We aimed to investigate the association of vitamin D status with inflammation, iron biomarkers, and anemia in pediatric IBD. Cross-sectional data were obtained from N = 69 patients with IBD aged 5 to <19 years. Iron biomarkers (ferritin, soluble transferrin receptor), and 25-hydroxyvitamin D (25(OH)D), inflammatory biomarkers (C-reactive protein and α-1-acid glycoprotein), hepcidin, and hemoglobin were collected. Iron biomarkers were regression corrected for inflammation. Multivariable logistic/linear models were used to examine the associations of 25(OH)D with inflammation, iron status, hepcidin, and anemia.
Approximately 50% of subjects were inflamed (C-reactive protein >5 mg/L or α-1-acid glycoprotein >1 g/L). Iron deficiency prevalence (inflammation-corrected ferritin <15 μg/L or soluble transferrin receptor >8.3 mg/L) was 67%; anemia was 36%, and vitamin D insufficiency (25(OH)D <30 ng/mL) was 77%. In linear regression models, vitamin D insufficiency was associated with increased hepcidin levels (β [SE] = 0.6 [0.2], P = 0.01) and reduced hemoglobin (β [SE] = -0.9 [0.5], P = 0.046), controlling for age, sex, race, insurance status, body mass index for age, inflammation, disease diagnosis (ulcerative colitis versus Crohn's disease), and disease duration, compared with 25(OH)D ≥30 ng/mL.

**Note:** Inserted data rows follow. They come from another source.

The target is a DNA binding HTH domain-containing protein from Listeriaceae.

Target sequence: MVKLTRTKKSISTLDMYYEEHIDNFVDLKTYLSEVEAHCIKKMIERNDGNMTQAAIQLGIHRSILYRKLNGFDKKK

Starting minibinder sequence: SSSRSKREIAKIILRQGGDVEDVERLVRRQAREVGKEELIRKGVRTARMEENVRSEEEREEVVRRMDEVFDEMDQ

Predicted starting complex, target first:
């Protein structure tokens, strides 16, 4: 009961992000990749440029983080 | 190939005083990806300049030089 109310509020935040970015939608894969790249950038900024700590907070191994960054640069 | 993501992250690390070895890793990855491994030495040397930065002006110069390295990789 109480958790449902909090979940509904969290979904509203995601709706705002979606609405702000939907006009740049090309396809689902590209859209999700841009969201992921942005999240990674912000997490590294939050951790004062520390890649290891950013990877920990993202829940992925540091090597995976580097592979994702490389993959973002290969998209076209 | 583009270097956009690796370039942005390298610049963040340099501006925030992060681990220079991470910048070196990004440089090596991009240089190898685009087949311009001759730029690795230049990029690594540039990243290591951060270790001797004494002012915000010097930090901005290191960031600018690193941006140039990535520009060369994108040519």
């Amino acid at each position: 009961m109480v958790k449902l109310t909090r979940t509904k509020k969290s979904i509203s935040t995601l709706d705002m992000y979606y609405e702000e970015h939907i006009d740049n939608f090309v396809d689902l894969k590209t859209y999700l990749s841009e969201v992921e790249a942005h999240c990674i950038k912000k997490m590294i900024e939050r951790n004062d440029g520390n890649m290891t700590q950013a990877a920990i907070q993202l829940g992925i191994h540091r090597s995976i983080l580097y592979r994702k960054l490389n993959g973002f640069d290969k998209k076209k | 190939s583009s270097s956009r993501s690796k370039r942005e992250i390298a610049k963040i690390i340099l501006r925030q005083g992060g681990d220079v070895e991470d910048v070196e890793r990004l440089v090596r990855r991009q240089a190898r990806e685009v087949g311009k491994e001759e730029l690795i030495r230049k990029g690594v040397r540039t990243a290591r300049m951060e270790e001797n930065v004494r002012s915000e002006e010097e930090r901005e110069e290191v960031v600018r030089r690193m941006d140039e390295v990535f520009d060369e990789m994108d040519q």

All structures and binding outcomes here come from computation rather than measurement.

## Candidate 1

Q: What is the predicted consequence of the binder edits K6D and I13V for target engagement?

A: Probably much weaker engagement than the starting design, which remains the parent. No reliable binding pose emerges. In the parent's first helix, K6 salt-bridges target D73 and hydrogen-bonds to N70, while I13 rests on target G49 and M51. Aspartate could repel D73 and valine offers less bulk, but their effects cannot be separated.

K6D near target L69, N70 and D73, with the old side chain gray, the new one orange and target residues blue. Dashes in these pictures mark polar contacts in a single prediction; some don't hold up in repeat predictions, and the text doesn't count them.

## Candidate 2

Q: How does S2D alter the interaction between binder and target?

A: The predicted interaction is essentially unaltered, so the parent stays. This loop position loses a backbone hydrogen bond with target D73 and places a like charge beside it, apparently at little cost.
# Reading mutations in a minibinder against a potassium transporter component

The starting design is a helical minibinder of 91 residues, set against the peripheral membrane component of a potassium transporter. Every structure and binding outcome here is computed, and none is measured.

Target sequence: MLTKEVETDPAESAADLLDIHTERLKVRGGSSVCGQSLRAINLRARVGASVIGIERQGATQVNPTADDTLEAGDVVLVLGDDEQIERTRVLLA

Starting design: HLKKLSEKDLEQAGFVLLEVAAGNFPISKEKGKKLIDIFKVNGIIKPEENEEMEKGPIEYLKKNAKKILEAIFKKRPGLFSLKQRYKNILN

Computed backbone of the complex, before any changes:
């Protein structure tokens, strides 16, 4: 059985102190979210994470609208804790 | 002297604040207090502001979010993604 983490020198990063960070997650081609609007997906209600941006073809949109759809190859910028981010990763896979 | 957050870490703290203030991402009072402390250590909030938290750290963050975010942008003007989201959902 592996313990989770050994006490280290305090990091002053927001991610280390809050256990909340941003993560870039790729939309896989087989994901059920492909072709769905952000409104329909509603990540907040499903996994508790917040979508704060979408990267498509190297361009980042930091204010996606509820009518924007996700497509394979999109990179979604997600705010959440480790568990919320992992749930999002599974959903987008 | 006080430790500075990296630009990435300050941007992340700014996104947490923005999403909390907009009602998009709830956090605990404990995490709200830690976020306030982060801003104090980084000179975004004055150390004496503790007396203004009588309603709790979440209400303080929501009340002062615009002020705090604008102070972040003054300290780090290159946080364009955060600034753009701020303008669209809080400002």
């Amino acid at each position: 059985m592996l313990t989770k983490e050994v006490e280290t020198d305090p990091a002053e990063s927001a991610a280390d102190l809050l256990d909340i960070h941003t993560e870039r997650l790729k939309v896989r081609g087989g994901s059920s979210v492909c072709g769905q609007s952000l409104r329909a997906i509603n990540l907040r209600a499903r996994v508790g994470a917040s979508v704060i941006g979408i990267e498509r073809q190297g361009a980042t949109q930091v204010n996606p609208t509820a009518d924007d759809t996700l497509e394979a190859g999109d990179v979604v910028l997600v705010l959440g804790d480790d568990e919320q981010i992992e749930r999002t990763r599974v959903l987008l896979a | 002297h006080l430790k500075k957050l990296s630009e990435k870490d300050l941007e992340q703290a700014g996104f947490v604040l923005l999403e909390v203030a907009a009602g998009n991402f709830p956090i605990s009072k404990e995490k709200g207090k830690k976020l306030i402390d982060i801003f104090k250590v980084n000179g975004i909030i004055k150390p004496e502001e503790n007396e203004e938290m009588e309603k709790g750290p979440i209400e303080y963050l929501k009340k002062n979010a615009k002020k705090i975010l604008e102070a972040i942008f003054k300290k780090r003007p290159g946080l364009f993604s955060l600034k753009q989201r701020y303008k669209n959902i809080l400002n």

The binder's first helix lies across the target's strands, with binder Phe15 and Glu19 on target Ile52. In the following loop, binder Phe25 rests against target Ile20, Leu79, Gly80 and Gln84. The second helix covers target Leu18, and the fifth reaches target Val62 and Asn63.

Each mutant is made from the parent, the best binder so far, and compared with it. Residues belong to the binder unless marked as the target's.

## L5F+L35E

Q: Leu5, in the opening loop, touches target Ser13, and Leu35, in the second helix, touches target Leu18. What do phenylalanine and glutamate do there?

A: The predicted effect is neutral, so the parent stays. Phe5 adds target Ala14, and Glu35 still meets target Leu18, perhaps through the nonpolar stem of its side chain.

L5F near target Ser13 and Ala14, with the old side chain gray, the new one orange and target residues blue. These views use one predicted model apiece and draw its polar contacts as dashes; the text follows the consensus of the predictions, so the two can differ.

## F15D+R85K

Our results suggest that concentrations of 25(OH)D ≥30 ng/mL are associated with lower hepcidin and higher hemoglobin levels. Further research is needed to clarify the association of vitamin D with inflammation, iron status, and anemia in pediatric IBD.
贫血、缺铁和维生素 D 缺乏是炎症性肠病(IBD)的常见合并症。流行病学研究表明,维生素 D 缺乏与贫血风险增加有关,体外研究表明,维生素 D 可能通过下调铁调素和促炎细胞因子来改善铁的再循环。
我们旨在研究维生素 D 状态与儿科 IBD 中的炎症、铁生物标志物和贫血之间的关系。从年龄在 5 至<19 岁的 69 名 IBD 患者中获得横断面数据。收集了铁生物标志物(铁蛋白、可溶性转铁蛋白受体)和 25-羟维生素 D(25(OH)D)、炎症生物标志物(C 反应蛋白和α-1-酸性糖蛋白)、铁调素和血红蛋白。铁生物标志物经炎症校正后进行回归。使用多元逻辑/线性模型检查 25(OH)D 与炎症、铁状态、铁调素和贫血的关系。
大约 50%的患者存在炎症(C 反应蛋白>5mg/L 或α-1-酸性糖蛋白>1g/L)。缺铁患病率(经炎症校正的铁蛋白<15μg/L 或可溶性转铁蛋白受体>8.3mg/L)为 67%;贫血患病率为 36%,维生素 D 不足(25(OH)D<30ng/mL)为 77%。在线性回归模型中,与 25(OH)D≥30ng/mL 相比,维生素 D 不足与铁调素水平升高(β[SE] = 0.6[0.2],P = 0.01)和血红蛋白降低相关(β[SE] = -0.9[0.5],P = 0.046),校正年龄、性别、种族、保险状况、年龄体重指数、炎症、疾病诊断(溃疡性结肠炎与克罗恩病)和疾病持续时间。
我们的结果表明,25(OH)D 浓度≥30ng/mL 与较低的铁调素和较高的血红蛋白水平相关。需要进一步研究以阐明维生素 D 与儿科 IBD 中的炎症、铁状态和贫血之间的关系。